Déficit fiscal disminuyó menos de lo esperado
Moody’s indicó que la reducción del déficit fiscal fue menor a la proyectada inicialmente.
Las estimaciones de la firma muestran que el déficit del gobierno federal y del sistema de seguridad social pasó de 5.3% del Producto Interno Bruto (PIB) en 2024 a 4.9% en 2025.
Aunque representa una disminución, la calificadora considera que el ajuste ha sido insuficiente para revertir la tendencia de deterioro observada en los últimos años.
Merino señaló que una parte importante de la consolidación fiscal alcanzada durante 2025 fue absorbida por los apoyos otorgados a Pemex, lo que limitó el avance en la corrección de las cuentas públicas.
Deuda pública mantendrá trayectoria ascendente
Uno de los principales focos de preocupación para Moody’s es el crecimiento acelerado de la deuda pública.
Según sus cálculos, la deuda del gobierno federal representaba alrededor de 40% del PIB en 2023; para 2025 ya se aproxima a 50%, lo que implica un incremento cercano a 10 puntos porcentuales en apenas dos años.
Bajo su escenario base, la calificadora prevé que esta tendencia continúe y que la deuda alcance aproximadamente 55% del PIB hacia 2028.
“Nuestro pronóstico actual en el escenario base es que la carga de la deuda del gobierno federal se aproxime al 55 por ciento del producto interno bruto (PIB) hacia el 2028”, explicó Merino.
La firma considera que este nivel acerca a México al promedio de los países que integran la categoría Baa, reduciendo la ventaja relativa que anteriormente mantenía frente a economías con calificaciones similares.
Aumenta el costo financiero del endeudamiento
Otro factor que genera preocupación es el incremento en el costo de la deuda pública.
Actualmente, el gobierno federal destina alrededor de 17% de sus ingresos al pago de intereses, una proporción considerablemente superior a la registrada en 2021, cuando se ubicaba entre 10% y 11%.
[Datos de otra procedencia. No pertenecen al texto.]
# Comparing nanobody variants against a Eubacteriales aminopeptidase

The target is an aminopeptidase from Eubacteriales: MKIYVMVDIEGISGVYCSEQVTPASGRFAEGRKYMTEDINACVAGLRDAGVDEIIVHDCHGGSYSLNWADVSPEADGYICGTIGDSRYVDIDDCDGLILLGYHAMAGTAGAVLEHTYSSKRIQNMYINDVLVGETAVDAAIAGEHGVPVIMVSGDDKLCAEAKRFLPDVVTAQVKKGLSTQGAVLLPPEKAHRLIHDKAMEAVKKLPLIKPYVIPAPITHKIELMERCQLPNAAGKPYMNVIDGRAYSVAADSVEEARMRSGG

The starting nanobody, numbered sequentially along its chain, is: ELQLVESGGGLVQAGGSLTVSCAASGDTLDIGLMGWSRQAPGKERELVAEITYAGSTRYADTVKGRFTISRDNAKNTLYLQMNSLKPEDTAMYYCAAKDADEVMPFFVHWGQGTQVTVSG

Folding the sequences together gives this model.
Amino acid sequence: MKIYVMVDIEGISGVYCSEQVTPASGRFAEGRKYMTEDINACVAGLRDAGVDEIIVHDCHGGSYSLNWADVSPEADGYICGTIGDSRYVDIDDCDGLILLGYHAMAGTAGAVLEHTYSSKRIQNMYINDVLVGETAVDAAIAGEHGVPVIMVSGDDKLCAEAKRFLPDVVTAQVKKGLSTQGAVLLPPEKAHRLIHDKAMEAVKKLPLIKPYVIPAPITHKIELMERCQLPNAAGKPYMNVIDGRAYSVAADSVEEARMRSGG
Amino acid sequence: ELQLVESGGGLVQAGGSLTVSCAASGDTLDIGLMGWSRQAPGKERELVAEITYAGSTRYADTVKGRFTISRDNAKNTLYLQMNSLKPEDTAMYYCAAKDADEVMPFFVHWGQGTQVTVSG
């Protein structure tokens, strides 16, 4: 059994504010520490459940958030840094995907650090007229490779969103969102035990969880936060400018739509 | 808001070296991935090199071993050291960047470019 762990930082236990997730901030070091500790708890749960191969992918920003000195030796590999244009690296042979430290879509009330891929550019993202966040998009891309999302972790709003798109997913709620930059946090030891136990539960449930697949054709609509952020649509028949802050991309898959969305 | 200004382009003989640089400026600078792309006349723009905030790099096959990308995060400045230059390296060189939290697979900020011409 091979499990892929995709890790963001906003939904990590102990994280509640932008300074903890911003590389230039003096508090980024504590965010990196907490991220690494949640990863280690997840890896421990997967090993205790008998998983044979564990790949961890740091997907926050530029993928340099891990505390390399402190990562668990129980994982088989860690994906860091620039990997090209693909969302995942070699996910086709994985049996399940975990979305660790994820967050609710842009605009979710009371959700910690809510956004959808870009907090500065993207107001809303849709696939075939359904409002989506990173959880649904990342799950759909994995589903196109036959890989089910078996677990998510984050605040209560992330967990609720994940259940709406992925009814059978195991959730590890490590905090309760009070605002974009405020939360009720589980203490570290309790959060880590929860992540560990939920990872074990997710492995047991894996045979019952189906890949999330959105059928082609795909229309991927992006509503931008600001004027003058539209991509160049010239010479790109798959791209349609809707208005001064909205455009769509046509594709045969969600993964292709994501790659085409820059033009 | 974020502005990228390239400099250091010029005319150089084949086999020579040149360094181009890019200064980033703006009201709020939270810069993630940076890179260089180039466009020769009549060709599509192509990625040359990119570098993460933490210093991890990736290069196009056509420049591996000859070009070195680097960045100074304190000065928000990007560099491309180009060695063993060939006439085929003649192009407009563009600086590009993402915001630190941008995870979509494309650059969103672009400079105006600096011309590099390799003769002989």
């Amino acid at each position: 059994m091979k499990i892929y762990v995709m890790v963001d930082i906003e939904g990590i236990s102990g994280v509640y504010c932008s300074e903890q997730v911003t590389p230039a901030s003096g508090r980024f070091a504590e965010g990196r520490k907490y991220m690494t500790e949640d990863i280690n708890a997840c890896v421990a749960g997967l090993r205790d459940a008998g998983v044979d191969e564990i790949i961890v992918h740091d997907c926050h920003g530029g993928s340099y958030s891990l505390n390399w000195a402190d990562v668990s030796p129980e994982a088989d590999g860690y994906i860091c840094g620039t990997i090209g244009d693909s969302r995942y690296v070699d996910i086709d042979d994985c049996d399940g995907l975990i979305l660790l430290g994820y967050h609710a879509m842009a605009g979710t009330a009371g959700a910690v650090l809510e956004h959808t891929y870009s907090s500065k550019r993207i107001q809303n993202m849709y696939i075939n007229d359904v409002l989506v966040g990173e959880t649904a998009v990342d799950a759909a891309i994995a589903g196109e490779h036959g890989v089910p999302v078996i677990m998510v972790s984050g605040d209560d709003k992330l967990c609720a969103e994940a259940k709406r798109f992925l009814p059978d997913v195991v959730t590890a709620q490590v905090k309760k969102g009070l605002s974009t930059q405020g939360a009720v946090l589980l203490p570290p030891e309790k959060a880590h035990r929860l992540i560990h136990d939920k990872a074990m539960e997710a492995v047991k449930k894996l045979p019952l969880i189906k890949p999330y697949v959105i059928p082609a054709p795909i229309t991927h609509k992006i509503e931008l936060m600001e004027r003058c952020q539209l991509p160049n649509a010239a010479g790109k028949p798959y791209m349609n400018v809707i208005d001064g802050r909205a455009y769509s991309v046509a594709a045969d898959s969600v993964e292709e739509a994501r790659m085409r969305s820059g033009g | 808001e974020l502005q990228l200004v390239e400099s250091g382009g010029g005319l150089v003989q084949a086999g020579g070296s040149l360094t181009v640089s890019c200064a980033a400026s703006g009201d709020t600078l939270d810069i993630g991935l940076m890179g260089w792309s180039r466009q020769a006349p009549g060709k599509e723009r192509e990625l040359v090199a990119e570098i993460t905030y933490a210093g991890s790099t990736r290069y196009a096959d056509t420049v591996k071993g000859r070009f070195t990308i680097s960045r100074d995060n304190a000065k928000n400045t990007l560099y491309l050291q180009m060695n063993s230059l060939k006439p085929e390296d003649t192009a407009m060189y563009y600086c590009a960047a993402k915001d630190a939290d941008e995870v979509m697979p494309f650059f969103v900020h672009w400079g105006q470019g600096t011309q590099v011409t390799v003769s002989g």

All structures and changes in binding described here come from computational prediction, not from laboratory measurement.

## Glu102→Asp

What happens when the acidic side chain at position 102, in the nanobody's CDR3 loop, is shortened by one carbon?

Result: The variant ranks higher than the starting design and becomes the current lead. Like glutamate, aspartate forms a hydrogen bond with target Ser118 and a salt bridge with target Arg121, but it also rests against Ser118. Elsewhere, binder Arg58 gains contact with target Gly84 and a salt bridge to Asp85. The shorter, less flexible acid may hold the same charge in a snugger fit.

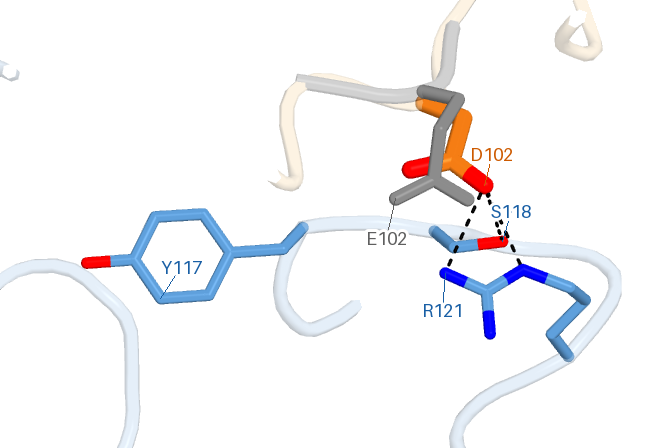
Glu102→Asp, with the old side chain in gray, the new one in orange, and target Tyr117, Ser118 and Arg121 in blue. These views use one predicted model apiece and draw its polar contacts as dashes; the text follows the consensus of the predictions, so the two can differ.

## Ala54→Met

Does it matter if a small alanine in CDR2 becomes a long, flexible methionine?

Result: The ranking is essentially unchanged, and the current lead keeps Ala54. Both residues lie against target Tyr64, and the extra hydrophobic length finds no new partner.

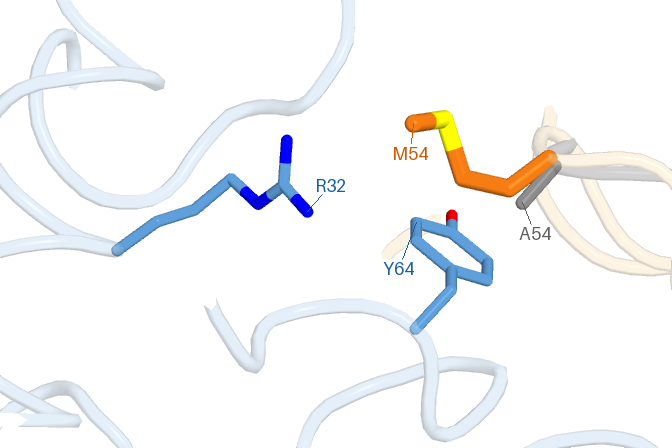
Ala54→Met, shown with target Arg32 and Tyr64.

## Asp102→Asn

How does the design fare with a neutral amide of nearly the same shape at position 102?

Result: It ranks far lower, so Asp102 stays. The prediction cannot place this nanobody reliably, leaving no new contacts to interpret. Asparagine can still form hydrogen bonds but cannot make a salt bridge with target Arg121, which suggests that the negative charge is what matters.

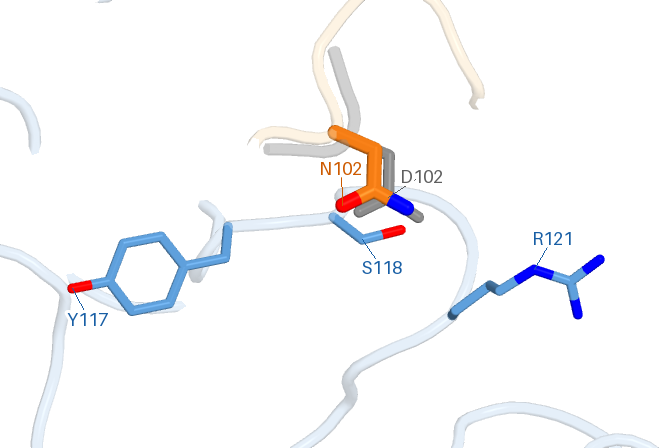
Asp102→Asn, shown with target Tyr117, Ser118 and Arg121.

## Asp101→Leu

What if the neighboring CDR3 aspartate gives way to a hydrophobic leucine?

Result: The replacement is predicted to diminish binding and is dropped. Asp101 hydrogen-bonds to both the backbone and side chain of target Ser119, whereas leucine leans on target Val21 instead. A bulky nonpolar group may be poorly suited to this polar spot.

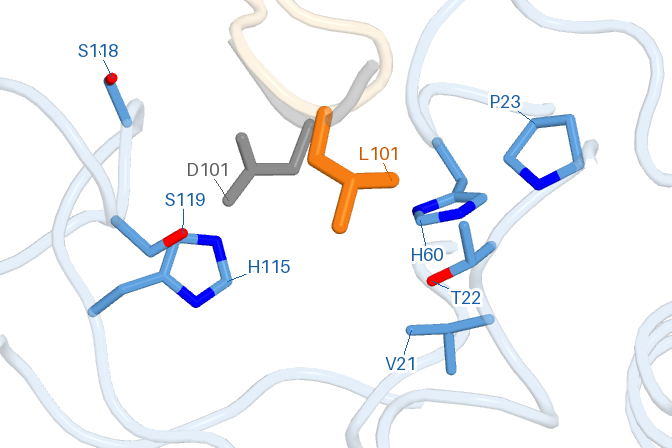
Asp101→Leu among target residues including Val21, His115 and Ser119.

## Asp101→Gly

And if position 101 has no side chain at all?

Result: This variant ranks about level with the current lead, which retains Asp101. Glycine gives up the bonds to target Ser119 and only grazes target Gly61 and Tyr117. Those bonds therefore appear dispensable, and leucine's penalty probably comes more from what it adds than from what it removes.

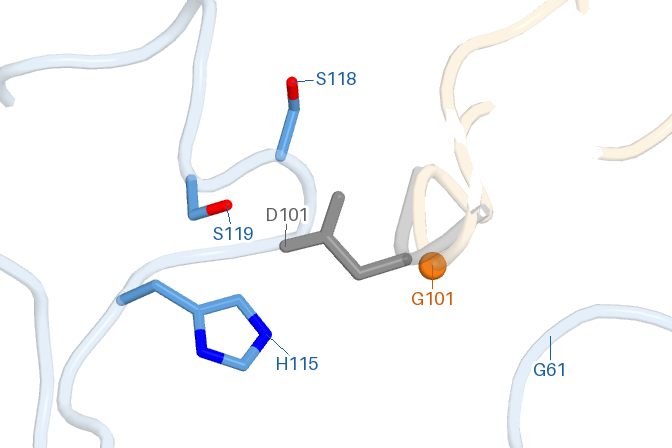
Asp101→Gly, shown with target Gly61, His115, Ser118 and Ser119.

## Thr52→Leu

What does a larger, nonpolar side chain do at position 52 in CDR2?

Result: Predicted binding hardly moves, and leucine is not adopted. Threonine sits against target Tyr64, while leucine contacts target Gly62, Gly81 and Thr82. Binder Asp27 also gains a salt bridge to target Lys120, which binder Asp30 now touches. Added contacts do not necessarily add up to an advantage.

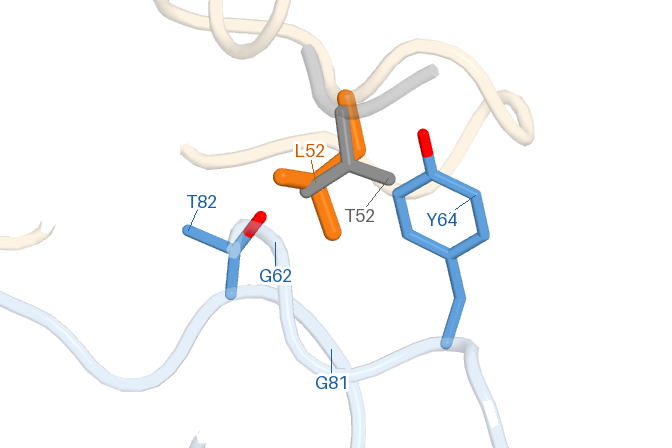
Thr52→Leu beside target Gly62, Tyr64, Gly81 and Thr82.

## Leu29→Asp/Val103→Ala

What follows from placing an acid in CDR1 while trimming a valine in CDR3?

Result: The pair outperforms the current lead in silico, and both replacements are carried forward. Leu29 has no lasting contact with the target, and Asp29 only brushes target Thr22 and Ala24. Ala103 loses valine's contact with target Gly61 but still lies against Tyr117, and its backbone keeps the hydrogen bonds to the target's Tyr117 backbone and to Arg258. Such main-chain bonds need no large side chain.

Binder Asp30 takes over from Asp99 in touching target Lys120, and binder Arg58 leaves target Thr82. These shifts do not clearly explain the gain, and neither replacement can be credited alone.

De acuerdo con Moody’s, el aumento de los déficits fiscales y el contexto de tasas de interés elevadas han provocado que una mayor parte de los recursos públicos se destinen al servicio de la deuda.
Esta situación limita la capacidad del gobierno para canalizar recursos hacia sectores prioritarios como infraestructura, salud, educación, seguridad y programas sociales.
Moody’s observa menor fortaleza en la disciplina fiscal
La calificadora también expresó preocupación por el debilitamiento de algunos mecanismos de disciplina fiscal observados desde 2023.
Según Merino, diversos parámetros contemplados en las reglas fiscales mexicanas han dejado de cumplirse plenamente, lo que afecta la credibilidad y previsibilidad de los ajustes fiscales futuros.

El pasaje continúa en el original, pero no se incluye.